Mais il n’y a pas que des déchets: l’extrait de maquette du futur stade de Pékin correspond au projet adopté. Dans une salle annexe, les projets de développement de deux quartiers chinois sont également en cours de réalisation. D’autres projets en revanche n’ont pas vu le jour.
«Notre manière de travailler a énormément changé en 25 ans, ce qui est normal puisque le monde a lui aussi énormément changé. Mais le changement n’est pas en soi une chose positive.»
Dans la petite brochure éditée à l’occasion de l’exposition, l’architecte précise par exemple sa méfiance vis-à-vis des modélisations virtuelles effectuées par ordinateur.
«Lorsqu’on voit depuis le début des images virtuelles, on ne peut pas savoir quel sera le rapport avec la réalité physique. Dans ce sens, les maquettes sont encore des témoignages d’une compréhension archaïque du corps et de la réalité.»

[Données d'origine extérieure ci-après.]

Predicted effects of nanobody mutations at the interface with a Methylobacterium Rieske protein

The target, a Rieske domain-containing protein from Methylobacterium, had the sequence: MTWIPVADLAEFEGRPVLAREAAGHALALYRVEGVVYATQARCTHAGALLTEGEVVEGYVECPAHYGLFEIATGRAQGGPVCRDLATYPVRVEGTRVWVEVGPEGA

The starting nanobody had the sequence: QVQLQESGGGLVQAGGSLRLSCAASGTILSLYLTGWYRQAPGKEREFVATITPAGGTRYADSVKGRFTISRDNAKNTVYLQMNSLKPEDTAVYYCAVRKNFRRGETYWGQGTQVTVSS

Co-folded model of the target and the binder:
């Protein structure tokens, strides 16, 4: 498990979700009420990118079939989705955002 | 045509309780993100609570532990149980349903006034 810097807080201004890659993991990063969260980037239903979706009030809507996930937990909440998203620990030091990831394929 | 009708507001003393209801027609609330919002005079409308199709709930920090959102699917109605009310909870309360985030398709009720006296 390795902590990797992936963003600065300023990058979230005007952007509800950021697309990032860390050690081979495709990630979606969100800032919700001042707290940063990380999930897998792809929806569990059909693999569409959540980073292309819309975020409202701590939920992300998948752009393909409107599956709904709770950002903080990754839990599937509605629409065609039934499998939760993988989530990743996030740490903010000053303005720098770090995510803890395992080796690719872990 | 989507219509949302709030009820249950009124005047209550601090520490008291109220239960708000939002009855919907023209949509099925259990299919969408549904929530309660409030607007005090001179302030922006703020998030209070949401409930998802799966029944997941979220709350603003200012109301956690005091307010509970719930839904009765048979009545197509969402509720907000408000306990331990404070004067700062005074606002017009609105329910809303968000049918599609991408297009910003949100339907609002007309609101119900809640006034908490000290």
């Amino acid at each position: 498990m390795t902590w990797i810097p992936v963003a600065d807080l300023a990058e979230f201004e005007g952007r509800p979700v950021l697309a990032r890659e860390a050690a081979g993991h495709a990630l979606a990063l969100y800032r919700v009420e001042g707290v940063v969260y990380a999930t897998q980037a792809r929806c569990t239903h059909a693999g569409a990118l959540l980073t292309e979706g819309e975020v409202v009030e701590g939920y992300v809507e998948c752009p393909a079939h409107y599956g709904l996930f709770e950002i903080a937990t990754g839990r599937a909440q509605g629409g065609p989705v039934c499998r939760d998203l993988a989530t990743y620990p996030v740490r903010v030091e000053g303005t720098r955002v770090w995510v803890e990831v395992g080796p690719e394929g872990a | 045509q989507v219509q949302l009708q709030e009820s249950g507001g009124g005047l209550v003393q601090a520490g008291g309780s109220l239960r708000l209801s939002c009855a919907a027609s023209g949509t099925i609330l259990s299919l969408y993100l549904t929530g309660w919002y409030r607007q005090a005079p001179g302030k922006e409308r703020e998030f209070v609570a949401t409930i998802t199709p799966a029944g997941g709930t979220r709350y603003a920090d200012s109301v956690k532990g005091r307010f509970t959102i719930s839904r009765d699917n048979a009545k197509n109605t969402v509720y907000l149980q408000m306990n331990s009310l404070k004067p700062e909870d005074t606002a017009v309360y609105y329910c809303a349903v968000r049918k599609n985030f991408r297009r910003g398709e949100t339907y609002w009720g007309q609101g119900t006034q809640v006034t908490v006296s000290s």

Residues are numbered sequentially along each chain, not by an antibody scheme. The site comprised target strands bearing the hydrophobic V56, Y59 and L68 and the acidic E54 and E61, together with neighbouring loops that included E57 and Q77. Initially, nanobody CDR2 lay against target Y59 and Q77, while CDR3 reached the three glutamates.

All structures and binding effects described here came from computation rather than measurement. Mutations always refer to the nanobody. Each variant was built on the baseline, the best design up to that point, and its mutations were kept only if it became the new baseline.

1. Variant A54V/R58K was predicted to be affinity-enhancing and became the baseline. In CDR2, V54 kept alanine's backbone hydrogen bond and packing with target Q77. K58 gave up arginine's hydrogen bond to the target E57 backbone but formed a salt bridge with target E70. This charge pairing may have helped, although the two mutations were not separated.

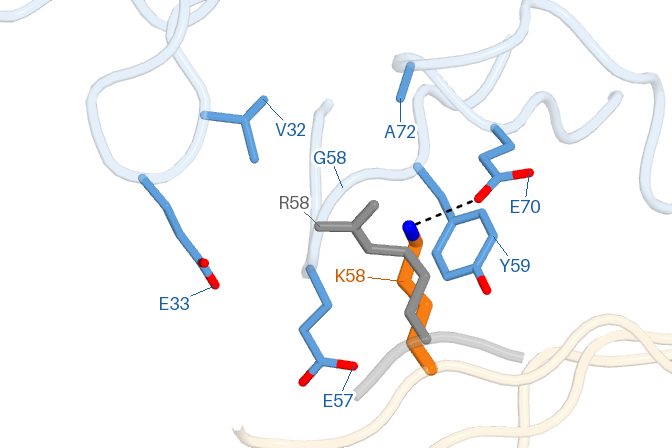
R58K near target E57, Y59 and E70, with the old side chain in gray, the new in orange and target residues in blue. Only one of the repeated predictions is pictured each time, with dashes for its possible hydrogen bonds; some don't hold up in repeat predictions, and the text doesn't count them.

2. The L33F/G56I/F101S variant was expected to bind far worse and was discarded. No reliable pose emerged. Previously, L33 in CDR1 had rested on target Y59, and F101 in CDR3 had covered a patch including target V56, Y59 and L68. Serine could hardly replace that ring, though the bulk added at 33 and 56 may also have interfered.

Un archaïsme que le Bâlois revendique: «Une architecture qui se limite à l’expérience visuelle est une architecture morte.»
Ce qui ne veut pas dire qu’Herzog et de Meuron rejettent le travail informatique. Le potentiel du collage digital – ou de la superposition quasi infinie de données, photos, plans, etc. – a été exploité pour…le Schaulager précisément. Une salle documente ce que les architectes appellent leur «sourcebook».
L’exposition est complétée par des vidéos d’artistes montrant les bâtiments dans leur vie quotidienne, par une présentation de la collaboration avec l’artiste jurassien Rémy Zaugg et par une présentation de leurs travaux de recherche et d’enseignement.
«Des rêves sucrés»
Enfin, cherchant un moyen ludique de proposer un souvenir aux visiteurs, «un morceau d’architecture à emporter, quelque chose qui soit moins stupide qu’une casquette ou un t-shirt», les architectes ont failli se transformer en pâtissiers-confiseurs.
«Nous avons songé à fabriquer la Tate en sucre ou des mini-Schaulager en massepain, mais cela aurait été absurde et ne conduisait qu’à ironiser sur notre œuvre», explique Jacques Herzog.
Résultat: Herzog & de Meuron ont inventé des «sweet dreams», une sorte de maquette de paysage fantastique, avec des pics de plastique rouge flamboyant, vendus aussi à l’unité et fabriqués à partir d’un alliage de sucre fondu. La recherche sur les matériaux n’a pas de limite!
swissinfo, Ariane Gigon Bormann, Bâle
«Herzog & de Meuron. No 250», Schaulager de Bâle, du 8 mai au 12 septembre.
– Amis d’enfance, les deux architectes ont développé une complicité professionnelle qui les a conduits à ouvrir un bureau ensemble en 1978, à Bâle.
– Leur bureau compte aujourd’hui au total six partenaires et près de 200 collaborateurs.
– Herzog & de Meuron ont conçu des bâtiments qui comptent parmi les réalisations les plus marquantes de ces dernières années.
– Ils ont ainsi construit la Tate Modern Gallery à Londres, le stade St-Jacques à Bâle (en cours d’agrandissement), le bâtiment Prada à Tokyo.
– Parmi les œuvres en chantier, on trouve le stade principal des futurs Jeux olympiques de Pékin en 2008, le futur stade de Munich et des quartiers entiers à Shanghai et Jinhua (Chine).
– Herzog & de Meuron ont reçu en 2001 le Prix Pritzker, le Prix Nobel d’architecture.
– Avec Marcel Meili et Roger Diener, ils animent en outre le «ETH Studio Basel», au départ un «garage» de réflexion et d’enseignement qui a été intégré dans l’Institut «Réseau Ville et paysage» (NSL) de l’EPF.